Task description – Tally the lines below that hold the string "strengthen", and report the tally by itself.

Stored items
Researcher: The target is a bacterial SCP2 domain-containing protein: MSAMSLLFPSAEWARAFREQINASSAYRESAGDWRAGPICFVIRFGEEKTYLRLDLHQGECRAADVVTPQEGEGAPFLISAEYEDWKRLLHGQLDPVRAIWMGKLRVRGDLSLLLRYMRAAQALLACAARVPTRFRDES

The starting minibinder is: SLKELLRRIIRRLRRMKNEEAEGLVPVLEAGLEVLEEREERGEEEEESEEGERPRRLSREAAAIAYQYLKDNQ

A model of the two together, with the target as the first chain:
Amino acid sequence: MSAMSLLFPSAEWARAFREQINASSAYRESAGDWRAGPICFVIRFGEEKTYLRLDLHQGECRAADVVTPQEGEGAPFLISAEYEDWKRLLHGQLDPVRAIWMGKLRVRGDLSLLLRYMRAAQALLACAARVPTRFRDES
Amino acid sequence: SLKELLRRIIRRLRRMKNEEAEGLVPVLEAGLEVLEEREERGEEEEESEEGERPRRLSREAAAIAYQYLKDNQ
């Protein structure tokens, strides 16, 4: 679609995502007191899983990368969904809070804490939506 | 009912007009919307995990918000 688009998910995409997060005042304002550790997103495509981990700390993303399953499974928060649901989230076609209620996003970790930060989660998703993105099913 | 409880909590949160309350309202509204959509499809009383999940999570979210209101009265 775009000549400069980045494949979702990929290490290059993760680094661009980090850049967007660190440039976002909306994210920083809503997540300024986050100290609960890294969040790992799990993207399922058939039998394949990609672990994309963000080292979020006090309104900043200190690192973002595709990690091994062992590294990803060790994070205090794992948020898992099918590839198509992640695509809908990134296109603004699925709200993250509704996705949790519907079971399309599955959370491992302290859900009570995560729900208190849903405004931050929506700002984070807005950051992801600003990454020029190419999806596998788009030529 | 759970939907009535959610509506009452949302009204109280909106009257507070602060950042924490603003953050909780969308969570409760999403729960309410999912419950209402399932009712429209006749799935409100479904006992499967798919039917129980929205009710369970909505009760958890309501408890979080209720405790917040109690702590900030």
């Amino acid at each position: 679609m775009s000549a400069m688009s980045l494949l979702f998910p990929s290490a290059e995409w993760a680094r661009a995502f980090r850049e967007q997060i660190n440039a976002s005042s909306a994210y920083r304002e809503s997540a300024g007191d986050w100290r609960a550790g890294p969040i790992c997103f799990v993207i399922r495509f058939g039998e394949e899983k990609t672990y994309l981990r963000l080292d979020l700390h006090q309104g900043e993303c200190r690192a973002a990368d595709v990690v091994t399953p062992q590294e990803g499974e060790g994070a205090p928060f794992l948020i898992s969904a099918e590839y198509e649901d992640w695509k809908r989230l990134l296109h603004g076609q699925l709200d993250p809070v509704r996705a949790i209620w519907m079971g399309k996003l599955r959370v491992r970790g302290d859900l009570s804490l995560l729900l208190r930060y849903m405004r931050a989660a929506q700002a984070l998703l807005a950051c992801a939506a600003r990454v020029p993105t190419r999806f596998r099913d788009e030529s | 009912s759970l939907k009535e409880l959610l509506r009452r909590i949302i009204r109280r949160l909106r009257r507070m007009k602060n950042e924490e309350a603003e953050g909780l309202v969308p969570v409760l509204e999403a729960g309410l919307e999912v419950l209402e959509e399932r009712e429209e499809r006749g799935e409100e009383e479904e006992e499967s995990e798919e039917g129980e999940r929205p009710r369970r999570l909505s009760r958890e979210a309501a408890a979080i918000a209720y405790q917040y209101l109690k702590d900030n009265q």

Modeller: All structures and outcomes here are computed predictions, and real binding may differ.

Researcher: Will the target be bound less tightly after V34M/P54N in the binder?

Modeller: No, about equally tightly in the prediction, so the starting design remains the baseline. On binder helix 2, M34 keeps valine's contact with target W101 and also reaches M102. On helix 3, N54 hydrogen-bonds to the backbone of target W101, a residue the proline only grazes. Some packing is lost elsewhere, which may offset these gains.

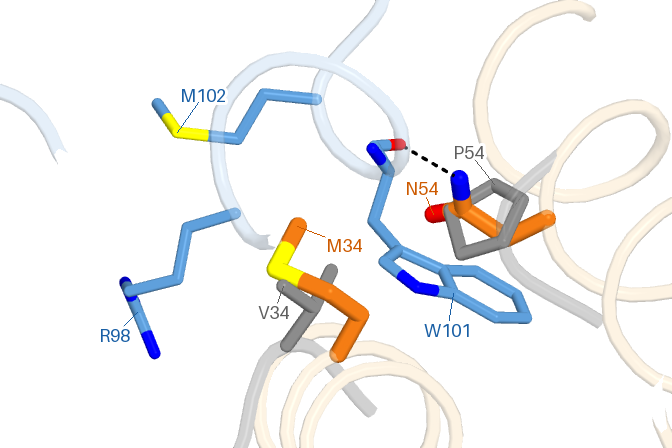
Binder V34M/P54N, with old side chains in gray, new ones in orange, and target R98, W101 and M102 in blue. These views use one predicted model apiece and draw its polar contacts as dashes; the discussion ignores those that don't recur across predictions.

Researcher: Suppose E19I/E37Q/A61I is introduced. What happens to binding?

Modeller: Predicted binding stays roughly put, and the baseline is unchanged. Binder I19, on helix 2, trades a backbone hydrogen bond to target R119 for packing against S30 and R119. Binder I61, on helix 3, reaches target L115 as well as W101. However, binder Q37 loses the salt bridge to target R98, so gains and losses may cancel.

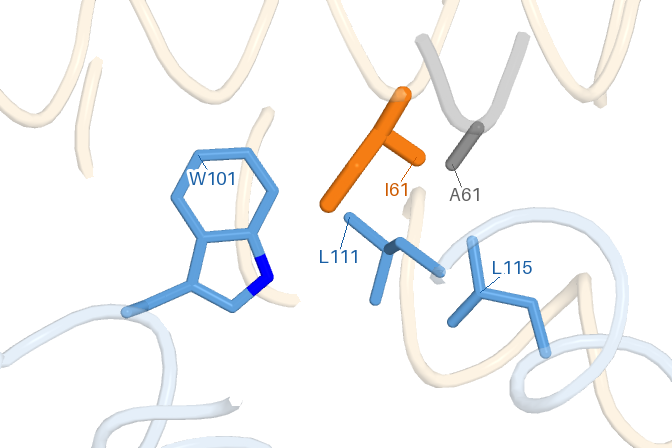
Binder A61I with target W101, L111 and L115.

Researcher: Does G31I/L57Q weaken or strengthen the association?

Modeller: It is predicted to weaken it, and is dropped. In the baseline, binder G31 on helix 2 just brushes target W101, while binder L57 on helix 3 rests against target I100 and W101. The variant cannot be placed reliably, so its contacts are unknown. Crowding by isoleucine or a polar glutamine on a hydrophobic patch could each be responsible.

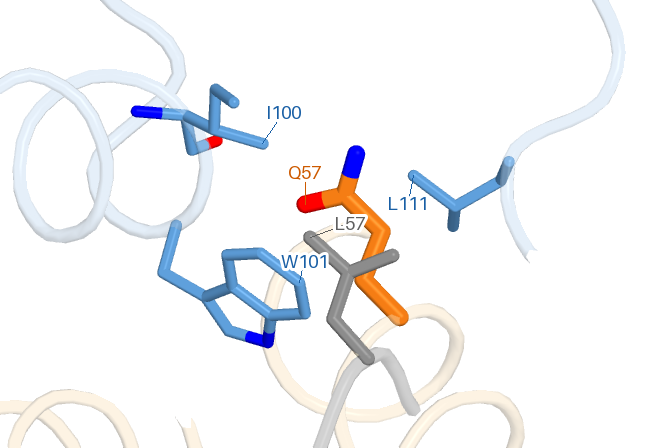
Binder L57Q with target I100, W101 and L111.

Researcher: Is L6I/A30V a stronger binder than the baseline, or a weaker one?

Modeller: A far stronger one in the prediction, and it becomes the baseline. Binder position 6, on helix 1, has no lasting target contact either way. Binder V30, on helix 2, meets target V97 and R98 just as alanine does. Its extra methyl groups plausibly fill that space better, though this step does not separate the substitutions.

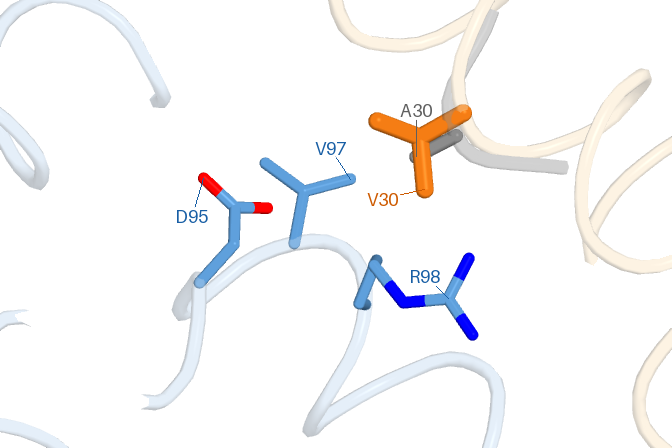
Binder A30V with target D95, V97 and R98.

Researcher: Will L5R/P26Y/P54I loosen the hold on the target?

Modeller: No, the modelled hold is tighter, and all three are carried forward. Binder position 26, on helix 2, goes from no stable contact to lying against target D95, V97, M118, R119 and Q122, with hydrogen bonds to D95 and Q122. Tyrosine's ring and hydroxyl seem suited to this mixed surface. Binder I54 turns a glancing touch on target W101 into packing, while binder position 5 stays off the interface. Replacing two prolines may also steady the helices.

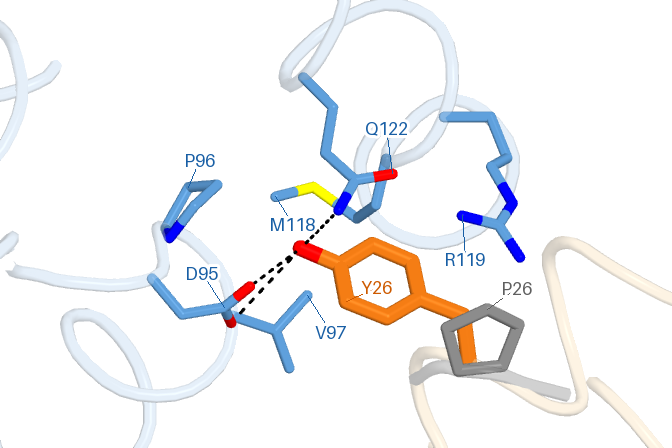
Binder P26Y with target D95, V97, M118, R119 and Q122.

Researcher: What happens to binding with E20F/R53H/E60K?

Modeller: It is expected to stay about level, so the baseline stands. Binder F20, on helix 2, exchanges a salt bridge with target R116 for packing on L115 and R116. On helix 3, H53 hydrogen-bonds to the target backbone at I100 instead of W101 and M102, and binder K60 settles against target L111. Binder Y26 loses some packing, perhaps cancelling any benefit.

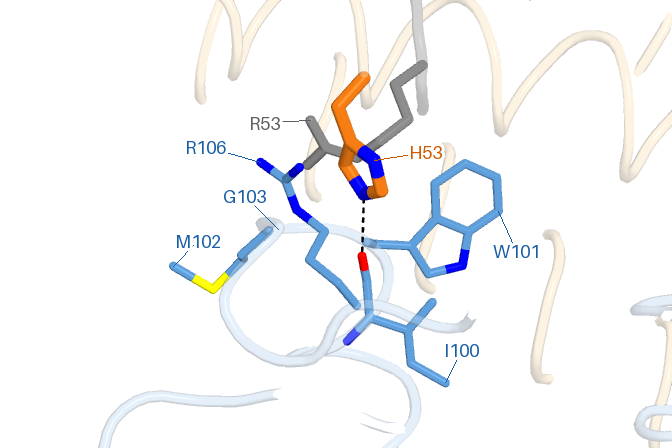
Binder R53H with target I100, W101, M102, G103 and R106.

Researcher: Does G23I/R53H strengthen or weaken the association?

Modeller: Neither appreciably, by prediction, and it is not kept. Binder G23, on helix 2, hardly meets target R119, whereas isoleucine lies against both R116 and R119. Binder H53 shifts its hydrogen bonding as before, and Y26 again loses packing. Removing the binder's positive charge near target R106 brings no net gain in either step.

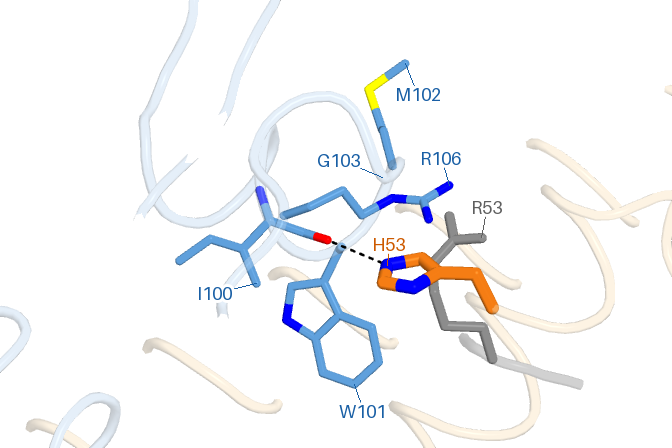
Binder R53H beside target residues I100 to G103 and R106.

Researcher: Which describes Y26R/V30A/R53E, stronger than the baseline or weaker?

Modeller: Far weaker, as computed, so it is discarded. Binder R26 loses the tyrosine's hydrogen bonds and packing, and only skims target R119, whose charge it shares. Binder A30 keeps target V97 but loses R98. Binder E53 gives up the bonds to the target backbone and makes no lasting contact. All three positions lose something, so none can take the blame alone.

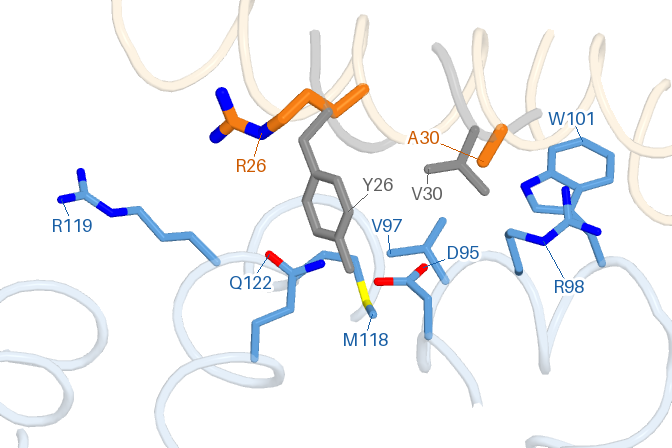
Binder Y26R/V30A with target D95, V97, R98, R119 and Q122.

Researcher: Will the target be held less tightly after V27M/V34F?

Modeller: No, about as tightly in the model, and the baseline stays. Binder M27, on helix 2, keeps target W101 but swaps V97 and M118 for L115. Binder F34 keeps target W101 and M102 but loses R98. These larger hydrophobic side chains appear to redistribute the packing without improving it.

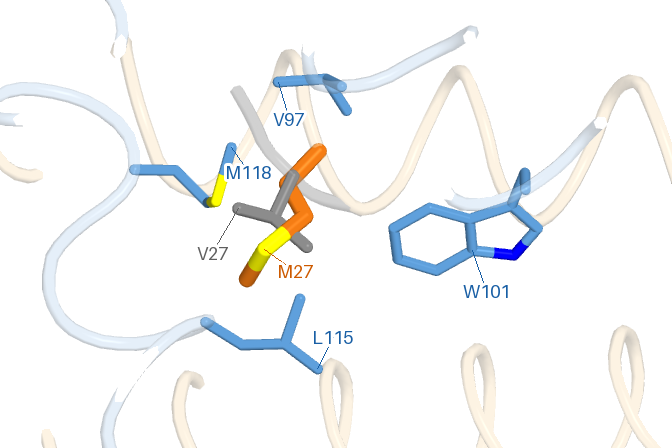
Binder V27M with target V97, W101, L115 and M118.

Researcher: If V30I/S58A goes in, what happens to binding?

Expected output – 2